James M. Córdova’s clear and concise monograph examines an art form unique to late-colonial Mexico: portraits of nuns crowned with flowers at the time of their profession. The crowned-nun portraits of New Spain had Old-World precursors, [End Page 399] particularly paintings of venerable deceased nuns with floral arrangements in Golden Age Spain. But the New-World portraits differed from their European antecedents in two important ways. First, they depicted nuns upon their profession rather than their death. Second, they represented a range of nuns, not just abbesses and nuns renowned for their sanctity.

The first half of the book investigates the iconography of the crowned-nun portraits. Córdova argues that paintings portrayed nuns as brides of Christ and exemplars of the monastic discipline prescribed by their religious orders. Intricate flower arrangements recalled the virtues of purity, virginity, and saintliness. Somber, nondescript backgrounds emphasized withdrawal from the world. The crowned-nun portraits, like most portraits of the age, highlighted social position rather than individual character. The author concedes that imagery contained in the portraits mostly derives from a traditional European-Christian artistic repertoire. He does argue, however, that inclusion of birds, butterflies, and some floral elements stemmed from pre-Hispanic traditions. Córdova concludes that this indigenous iconography carried no subversive content and that nuns, patrons, and artists must have viewed these elements as local expressions of orthodox Catholic symbols.

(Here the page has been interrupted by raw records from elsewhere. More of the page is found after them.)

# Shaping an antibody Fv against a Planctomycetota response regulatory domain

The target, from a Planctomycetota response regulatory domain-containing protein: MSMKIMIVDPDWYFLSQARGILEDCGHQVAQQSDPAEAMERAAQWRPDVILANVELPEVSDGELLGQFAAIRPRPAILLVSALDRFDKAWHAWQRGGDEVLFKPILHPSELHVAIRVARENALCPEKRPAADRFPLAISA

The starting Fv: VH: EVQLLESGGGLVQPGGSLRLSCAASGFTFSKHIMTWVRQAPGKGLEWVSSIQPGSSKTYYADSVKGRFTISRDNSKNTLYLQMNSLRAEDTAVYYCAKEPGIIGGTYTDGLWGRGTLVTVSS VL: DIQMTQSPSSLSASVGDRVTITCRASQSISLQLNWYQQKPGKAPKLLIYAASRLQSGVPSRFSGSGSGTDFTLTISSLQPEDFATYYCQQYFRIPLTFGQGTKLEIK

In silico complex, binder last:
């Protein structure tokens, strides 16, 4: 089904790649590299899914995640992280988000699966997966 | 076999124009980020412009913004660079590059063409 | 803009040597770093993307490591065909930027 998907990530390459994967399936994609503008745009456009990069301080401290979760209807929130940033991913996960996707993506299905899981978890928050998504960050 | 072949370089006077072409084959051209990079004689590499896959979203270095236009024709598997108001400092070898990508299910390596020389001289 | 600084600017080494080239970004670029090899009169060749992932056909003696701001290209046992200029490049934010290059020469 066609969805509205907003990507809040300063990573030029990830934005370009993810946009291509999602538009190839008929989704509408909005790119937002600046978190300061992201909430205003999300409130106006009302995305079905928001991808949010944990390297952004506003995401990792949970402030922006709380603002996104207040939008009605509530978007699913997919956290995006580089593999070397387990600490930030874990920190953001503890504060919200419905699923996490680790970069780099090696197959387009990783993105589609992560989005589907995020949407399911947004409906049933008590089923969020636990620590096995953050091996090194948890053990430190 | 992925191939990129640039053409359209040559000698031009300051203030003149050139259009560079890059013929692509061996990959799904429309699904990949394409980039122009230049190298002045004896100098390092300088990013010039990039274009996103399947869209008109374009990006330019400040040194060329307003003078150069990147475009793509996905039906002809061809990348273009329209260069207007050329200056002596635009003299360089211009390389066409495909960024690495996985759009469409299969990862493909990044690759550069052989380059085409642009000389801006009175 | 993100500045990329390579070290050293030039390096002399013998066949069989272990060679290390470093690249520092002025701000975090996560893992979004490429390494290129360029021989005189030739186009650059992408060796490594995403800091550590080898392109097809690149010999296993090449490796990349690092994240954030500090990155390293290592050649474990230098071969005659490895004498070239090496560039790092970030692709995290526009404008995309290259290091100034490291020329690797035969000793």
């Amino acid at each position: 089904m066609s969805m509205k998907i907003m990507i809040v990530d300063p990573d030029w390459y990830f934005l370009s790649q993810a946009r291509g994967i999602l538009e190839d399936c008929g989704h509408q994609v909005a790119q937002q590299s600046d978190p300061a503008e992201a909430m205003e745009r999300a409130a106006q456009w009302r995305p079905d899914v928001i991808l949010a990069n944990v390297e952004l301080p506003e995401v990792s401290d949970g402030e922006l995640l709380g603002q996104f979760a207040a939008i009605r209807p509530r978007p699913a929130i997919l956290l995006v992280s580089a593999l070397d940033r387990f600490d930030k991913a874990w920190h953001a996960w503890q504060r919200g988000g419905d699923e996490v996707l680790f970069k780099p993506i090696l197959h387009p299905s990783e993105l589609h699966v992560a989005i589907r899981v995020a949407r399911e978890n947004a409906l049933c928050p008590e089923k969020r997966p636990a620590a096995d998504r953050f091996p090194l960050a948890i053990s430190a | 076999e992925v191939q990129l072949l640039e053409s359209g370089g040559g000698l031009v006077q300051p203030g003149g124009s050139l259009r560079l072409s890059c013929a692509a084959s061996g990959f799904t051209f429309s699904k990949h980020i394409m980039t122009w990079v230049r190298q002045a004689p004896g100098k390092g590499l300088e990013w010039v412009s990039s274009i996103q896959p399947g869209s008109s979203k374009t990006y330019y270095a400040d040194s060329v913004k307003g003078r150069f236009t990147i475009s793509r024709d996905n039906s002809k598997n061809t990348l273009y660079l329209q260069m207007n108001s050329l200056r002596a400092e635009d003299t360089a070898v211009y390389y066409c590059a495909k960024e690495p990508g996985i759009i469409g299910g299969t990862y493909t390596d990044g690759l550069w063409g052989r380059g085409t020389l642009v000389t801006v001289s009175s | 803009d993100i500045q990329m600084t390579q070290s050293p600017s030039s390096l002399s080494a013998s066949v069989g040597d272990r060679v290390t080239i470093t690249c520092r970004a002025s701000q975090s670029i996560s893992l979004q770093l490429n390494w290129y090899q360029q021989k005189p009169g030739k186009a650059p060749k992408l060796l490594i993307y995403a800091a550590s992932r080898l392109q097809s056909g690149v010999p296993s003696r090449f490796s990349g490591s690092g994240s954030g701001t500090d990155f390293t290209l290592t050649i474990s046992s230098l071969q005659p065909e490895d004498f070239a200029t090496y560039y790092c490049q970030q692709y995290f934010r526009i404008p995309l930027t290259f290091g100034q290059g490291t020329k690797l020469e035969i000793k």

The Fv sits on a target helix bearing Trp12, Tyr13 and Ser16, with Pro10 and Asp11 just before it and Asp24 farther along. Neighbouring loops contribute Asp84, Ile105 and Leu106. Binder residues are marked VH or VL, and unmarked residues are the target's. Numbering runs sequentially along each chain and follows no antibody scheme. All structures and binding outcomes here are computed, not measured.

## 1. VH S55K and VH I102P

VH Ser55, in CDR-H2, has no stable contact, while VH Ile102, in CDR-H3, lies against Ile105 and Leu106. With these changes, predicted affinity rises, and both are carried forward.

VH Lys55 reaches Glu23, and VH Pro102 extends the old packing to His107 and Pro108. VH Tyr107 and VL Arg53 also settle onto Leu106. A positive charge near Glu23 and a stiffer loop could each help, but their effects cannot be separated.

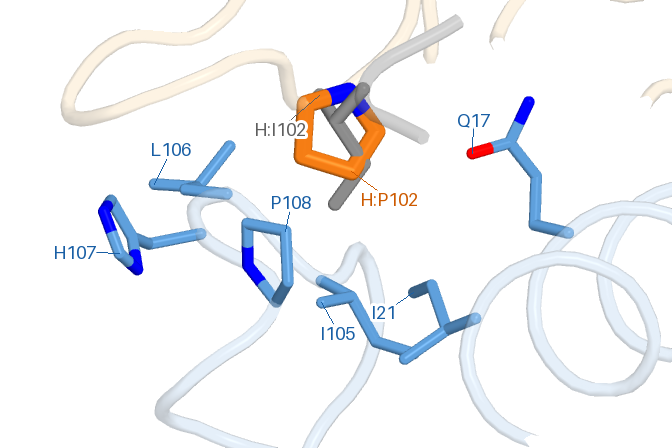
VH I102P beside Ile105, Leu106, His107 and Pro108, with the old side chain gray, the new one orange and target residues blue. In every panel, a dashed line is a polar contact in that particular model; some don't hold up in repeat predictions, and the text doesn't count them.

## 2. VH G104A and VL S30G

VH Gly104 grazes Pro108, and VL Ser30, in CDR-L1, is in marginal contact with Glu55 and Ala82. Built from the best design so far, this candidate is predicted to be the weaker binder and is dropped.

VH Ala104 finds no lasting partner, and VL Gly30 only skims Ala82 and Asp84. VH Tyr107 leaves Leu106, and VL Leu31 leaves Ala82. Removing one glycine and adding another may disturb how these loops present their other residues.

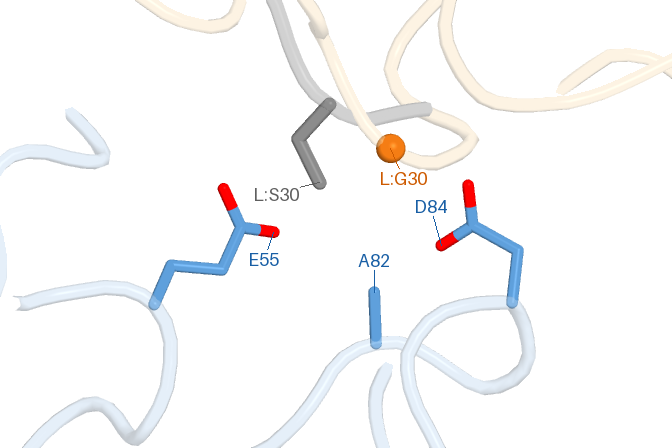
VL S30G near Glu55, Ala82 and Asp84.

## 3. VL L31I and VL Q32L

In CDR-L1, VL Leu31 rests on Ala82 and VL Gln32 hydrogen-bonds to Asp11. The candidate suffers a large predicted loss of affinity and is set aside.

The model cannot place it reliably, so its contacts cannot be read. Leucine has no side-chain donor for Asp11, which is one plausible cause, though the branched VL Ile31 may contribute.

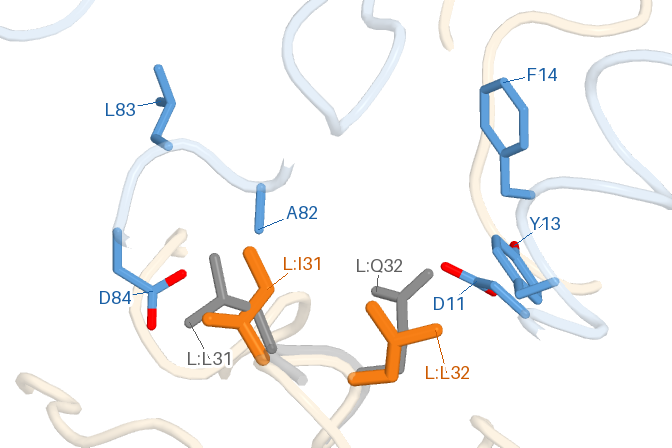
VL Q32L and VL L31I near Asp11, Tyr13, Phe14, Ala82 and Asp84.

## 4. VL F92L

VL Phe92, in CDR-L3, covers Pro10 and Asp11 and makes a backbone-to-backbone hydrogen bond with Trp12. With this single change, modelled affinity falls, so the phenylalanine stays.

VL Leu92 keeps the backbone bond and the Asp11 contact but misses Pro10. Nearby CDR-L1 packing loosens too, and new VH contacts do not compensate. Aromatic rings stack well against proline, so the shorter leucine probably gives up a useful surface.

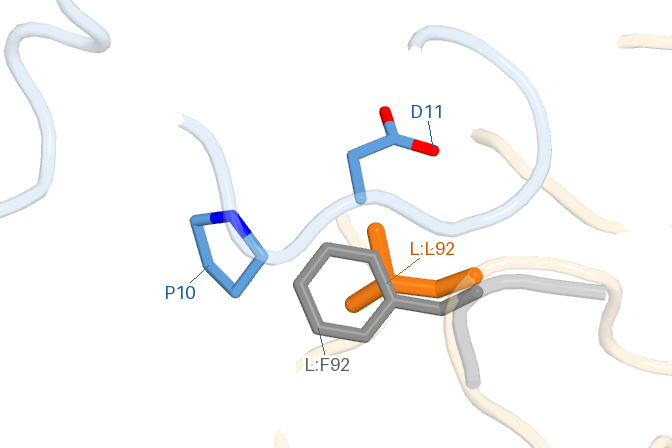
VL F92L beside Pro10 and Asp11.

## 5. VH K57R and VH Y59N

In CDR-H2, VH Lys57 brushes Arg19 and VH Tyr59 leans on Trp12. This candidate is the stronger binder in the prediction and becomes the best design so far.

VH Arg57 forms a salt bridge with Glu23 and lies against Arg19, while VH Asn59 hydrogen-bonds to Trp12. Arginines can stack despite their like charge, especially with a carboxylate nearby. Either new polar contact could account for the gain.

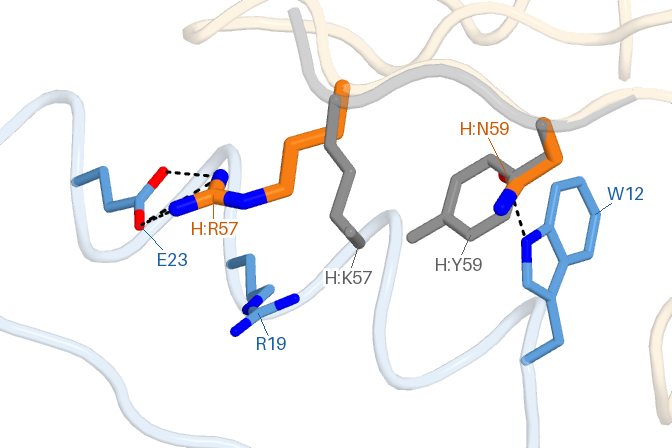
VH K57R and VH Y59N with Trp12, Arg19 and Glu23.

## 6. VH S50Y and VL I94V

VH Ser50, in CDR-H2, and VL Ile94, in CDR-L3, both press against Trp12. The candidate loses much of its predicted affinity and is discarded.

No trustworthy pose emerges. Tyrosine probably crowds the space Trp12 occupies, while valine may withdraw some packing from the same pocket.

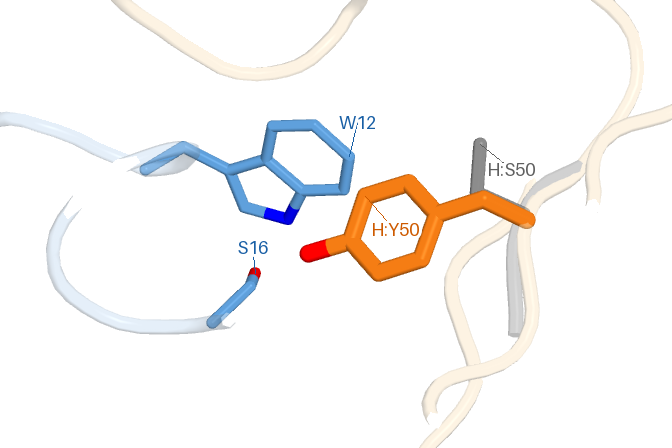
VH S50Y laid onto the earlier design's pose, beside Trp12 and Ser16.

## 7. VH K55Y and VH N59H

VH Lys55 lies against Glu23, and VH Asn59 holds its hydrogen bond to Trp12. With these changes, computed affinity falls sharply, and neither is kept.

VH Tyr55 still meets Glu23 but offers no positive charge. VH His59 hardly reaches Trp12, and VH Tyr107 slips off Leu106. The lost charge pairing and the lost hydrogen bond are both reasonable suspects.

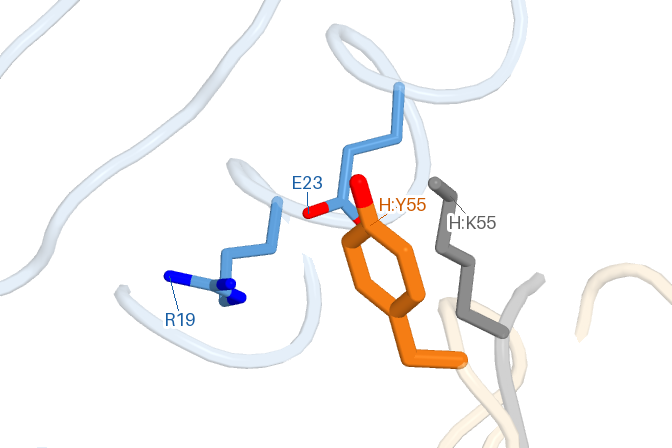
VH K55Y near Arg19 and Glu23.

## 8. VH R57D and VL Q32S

Córdova’s most significant contribution comes when he places the crowned-nun portraits into the context of the Bourbon Reforms of the late-eighteenth century. Beginning in the 1760s, reforming bishops in New Spain attempted to transform the viceroyalty’s convents. For much of the colonial period, women religious had lived in what was termed the private life. They controlled their own funds, lived in large individual cells with female family members and maids, and interacted frequently with the laity (although separated by a grille) in convert parlors. The bishops imposed the common life on convents—requiring the expulsion of family members, the end to individual funds and cells, and in general a more austere life within the cloister. Córdova notes a marked increase in the production of crowned-nun portraits during the reform period and afterward and argues that families commissioned these paintings to depict their daughters as ideal nuns and to proclaim the validity of local female monastic practices.

Last, Córdova inserts crowned-nun portraits into a larger colonial debate about the inferior nature of the Americas. Beginning in the sixteenth century Spanish authors claimed that the natural environment of the Americas debilitated its inhabitants, rendering them torpid and inferior to Europeans. Creoles (Spaniards born in the New World) countered this discourse on multiple fronts, for example, exalting the apparition of the Virgin of Guadalupe as a singular blessing for New Spain. Córdova insists that crowned-nun portraits, by proclaiming the remarkable virtues of New Spain’s nuns, also contested derogatory views of the New World and expressed Creole patriotism.

This is a clearly written and argued book. It would have been ideal, however, if the author had expanded on the implications of the portraits’ placement, which Córdova suggests was within the home of the depicted nun’s family, for their social [End Page 400] function. Given their placement within the home, did the portraits speak more forcefully to family pride than to colonial identity? Despite this quibble, this fine monograph will appeal to art and religious historians of colonial Latin America.